Billie McBride's performance as Bearing is a marvel of generosity. She's willing to give herself to the part completely, to be grotesque, cold and unlikable at the beginning and to fully inhabit Bearing's suffering later. All of the supporting performances are also good. Susan D'Autremont plays E.M. Ashford; it's a great pleasure to watch her on stage again and to see how strongly and beautifully she's matured as an actress. Oncology nurses are a breed apart: Many cancer patients feel they could never have borne the ravages of the disease without their nurses, and Wit functions in part as a tribute to these women. (In her program note, McBride, too, thanks the medical personnel who work with cancer patients.) Nurse Susie Monahan is a central character, and Suzanne L. Fountain fills the role unpretentiously and well. Dan Mundell, as Dr. Harvey Kelekian, seemed a little unsure during the evening's first moments but came into his own later -- particularly as the five-year-old Bearing's father in the charming scene where, reading Beatrix Potter, Vivian discovers her lifelong love for words. I liked Kent Burnham as Jason Posner, the young intern who was once Bearing's student and who is as blindly devoted to his research as she has been to hers. My complaints here have to do with the script, not the performance. I found it hard to believe that Posner would howl with grief and guilt at Bearing's botched death, then fall to his knees. Though there are hints of dawning understanding in his scenes with the nurse, and with Bearing herself, they didn't strike me as sufficient for a conversion this melodramatic.
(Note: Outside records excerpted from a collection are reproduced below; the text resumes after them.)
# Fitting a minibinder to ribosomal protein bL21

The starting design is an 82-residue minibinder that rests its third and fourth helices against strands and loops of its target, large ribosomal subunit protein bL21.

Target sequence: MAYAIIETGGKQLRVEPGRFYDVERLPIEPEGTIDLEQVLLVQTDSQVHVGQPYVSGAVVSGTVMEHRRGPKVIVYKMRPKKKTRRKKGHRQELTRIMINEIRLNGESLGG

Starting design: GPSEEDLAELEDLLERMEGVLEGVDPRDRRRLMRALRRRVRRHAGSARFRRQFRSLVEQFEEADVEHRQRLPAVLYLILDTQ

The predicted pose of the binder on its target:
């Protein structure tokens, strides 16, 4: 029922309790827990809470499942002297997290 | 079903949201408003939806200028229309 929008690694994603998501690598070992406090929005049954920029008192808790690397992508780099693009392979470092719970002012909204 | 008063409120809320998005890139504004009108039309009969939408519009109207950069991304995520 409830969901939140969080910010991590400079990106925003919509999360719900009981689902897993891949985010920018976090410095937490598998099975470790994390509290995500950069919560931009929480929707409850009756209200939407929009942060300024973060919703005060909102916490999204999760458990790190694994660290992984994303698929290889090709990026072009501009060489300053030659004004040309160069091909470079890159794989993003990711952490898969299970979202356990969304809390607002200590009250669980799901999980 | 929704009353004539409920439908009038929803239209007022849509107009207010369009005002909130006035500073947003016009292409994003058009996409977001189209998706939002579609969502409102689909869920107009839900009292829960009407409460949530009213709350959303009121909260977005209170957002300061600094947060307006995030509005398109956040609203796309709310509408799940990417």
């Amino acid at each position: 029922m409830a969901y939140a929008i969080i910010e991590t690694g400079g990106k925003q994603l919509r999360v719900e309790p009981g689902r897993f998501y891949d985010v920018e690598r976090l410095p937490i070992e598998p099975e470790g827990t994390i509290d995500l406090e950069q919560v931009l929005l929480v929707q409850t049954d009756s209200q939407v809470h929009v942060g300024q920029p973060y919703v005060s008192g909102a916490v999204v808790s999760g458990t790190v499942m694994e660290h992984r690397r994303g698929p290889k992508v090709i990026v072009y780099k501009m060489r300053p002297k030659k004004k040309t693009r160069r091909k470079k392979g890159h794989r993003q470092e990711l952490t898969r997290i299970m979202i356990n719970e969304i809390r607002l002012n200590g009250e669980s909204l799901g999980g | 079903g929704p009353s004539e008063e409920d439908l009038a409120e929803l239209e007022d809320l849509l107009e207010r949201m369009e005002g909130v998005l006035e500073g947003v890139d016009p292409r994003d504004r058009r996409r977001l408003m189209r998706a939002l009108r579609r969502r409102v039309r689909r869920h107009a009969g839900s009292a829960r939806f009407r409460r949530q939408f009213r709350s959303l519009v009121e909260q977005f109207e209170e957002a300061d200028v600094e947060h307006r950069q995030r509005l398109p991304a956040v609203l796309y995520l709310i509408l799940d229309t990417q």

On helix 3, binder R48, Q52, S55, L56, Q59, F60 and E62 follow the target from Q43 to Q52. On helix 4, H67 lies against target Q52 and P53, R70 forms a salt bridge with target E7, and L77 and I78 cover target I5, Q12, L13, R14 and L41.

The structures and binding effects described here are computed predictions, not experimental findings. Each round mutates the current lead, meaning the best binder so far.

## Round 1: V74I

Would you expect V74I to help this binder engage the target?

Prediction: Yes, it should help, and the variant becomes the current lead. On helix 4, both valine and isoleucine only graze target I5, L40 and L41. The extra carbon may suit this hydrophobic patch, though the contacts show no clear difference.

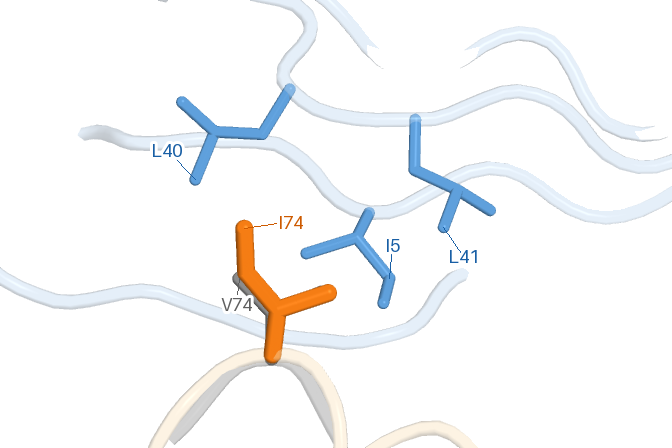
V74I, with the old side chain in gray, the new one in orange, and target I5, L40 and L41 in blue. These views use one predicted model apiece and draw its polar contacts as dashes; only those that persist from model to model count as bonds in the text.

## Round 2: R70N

I am also troubled by the play's final image, in which Bearing steps into a cone of light (a moment underlined in the Nomad production by an upsurge of soupy music). Is Edson solving the play's central paradox about the accessibility of grace by fiat? Is she imposing a conventionally religious solution? The power of Wit lies in its unblinking honesty, its willingness to examine death stripped of the softening effects of myth and convention. Wouldn't a truer final image have shown Bearing dead on her pain-rumpled sheets with doctors and nurses simply watching? Would that have been unendurable? Or, having gazed so steadily and so long at death, was Edson finally forced to avert her eyes?